3 Ağustos 2017 Perşembe

DİNGİLİN TEKİ...



DİNGİLİN TEKİ…
----------------------

  Ne acayip bir memleket; ne muhteşem argo sıfatlarıyla derdimizi; dertlerimizi anlatıyoruz? Bu acayip işin sonunda;” Hadi be dingil! Bu kadar da olur mu?” sözcüklerini mırıldandığımı itiraf ediyorum.

  Diyeceksiniz ki;”Dingil” sözcüğünden ne çıkar? Argo manasıyla çok şey çıkar. Oysa dingil, bir aracın omurgası sayılırken, insana hitaben söylendiğinde hakarete dönüşüyor. Hoca Nasrettin mi? Yoksa az bilir, az okur olmanın çabuk kavuşumları mı? …

  Her gün; hatta otuz yıldır yürüdüğüm caddede; Hükümet Caddesinde yürüyorum. Yine bildik o koku; caddede ki kuruyemişçi, hile yapıyor. Tam da insanların en yoğun zamanında, ya, leblebi kavurur; ya da kahve çeker.

  Bu sefer, kahve çekiyordu. Önümde yürüyen; orta yaşın üzerinde ki kadın; “ Mis gibi koktu” diye seslendi; yanında ki bey efendiye. Beyefendi duymamış gibi sordu. Kadın, yine “ Misss gibi kokuyor; kahve.” Dedi. Demesine dedi ama kuru yemişçinin yanından en azından 15 metre de uzaklaşmıştı.

  Bizim beyefendi; “istersen alayım” deyince, kadın da psikolojik olarak “Evde var, gerekmez.” Diye cevapladı. Beyefendi dedik ya; aslında halk arasında böyle efendilere; “DİNGİL” diyorlar. İyi mi yapıyorlar? Kötü mü?

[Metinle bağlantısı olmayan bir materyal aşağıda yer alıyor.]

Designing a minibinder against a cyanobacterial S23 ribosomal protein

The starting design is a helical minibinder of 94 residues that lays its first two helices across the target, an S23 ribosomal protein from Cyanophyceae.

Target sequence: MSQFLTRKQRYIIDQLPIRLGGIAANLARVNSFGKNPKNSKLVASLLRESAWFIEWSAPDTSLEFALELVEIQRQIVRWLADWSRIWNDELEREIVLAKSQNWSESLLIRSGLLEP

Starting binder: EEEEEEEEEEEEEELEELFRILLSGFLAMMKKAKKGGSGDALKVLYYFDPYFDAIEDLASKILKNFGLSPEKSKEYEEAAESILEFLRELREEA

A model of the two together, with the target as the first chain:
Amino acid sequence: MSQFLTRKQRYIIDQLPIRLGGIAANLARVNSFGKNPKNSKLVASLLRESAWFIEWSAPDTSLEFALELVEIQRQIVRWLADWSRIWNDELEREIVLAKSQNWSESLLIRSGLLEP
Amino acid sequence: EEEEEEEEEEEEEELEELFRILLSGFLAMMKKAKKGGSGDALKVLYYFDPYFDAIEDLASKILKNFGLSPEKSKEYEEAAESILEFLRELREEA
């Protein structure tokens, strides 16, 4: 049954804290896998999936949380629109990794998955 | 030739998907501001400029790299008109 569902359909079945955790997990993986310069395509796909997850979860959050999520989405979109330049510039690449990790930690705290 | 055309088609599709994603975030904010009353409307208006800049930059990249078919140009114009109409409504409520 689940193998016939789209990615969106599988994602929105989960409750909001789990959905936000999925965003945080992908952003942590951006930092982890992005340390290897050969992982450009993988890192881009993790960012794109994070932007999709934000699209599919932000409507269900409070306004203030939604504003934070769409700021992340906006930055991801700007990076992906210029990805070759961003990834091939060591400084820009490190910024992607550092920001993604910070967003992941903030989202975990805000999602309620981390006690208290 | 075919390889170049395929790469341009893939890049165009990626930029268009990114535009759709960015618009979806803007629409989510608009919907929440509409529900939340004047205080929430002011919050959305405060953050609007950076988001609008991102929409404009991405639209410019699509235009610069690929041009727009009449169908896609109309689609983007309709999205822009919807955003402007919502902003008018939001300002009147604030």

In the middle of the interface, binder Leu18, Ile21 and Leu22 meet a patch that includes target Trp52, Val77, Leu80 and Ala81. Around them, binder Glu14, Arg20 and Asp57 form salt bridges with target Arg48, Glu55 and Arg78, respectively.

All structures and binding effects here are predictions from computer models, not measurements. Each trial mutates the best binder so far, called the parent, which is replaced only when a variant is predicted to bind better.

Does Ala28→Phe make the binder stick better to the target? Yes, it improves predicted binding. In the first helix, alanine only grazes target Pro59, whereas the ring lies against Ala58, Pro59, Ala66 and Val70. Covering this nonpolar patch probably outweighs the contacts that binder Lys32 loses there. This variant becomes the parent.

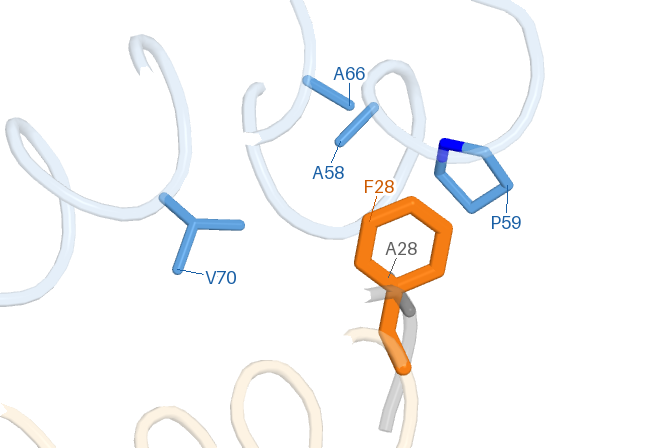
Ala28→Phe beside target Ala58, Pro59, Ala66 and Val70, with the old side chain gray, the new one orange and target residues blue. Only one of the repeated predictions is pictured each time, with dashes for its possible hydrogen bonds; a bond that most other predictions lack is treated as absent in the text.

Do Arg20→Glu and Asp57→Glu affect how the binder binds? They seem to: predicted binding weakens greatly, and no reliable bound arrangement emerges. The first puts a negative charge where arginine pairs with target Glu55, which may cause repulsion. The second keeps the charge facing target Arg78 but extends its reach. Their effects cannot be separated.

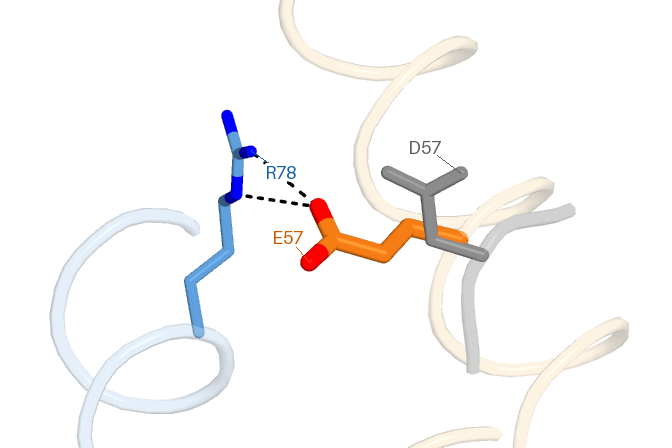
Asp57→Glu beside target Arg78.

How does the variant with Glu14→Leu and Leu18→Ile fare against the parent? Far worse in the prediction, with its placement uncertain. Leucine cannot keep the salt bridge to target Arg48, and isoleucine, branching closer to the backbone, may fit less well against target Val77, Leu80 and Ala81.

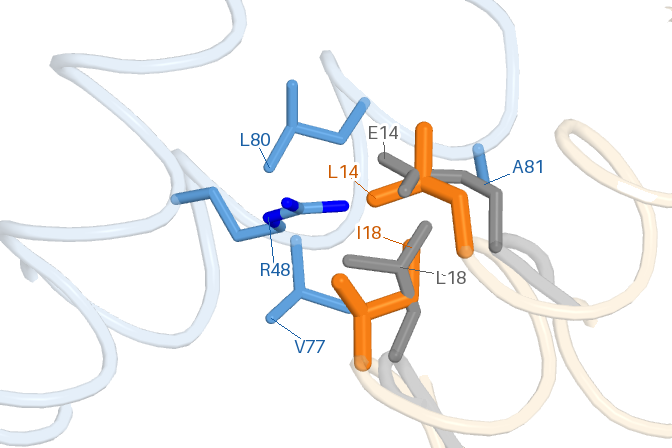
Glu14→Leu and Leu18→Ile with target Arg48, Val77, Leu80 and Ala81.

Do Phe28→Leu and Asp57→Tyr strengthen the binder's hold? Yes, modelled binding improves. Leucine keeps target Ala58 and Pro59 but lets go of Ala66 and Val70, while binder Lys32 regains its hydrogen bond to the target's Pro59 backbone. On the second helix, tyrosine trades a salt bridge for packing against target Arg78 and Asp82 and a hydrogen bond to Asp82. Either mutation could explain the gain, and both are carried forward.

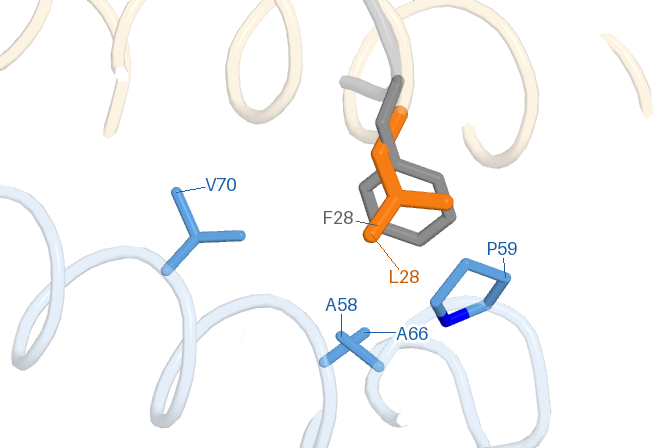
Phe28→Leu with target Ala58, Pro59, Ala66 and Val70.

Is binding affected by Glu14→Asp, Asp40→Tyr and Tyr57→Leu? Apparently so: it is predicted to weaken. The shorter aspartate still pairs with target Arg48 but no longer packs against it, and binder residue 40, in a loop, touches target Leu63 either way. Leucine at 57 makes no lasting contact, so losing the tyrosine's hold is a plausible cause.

 Niçin Dingil? Ağabeycim; alacağı 100 gram kahve; ederi 5 TL… Bir insanı mutlu etmek bu kadar az bulunur ve bu kadar ucuz bir şey görünse de; öncelik almak, pratik ve efendilik yapmak; zor zanaat…

  Dingillik; ise oldukça bol! Ah, bir kıt olsa? Oysa o mis koku, kadının burnunun direğini sızlattı… Bir parça ses tonu, insan psikoloji neleri uzanır; ne muazzam şölenlere doğru patikalar oluşturur.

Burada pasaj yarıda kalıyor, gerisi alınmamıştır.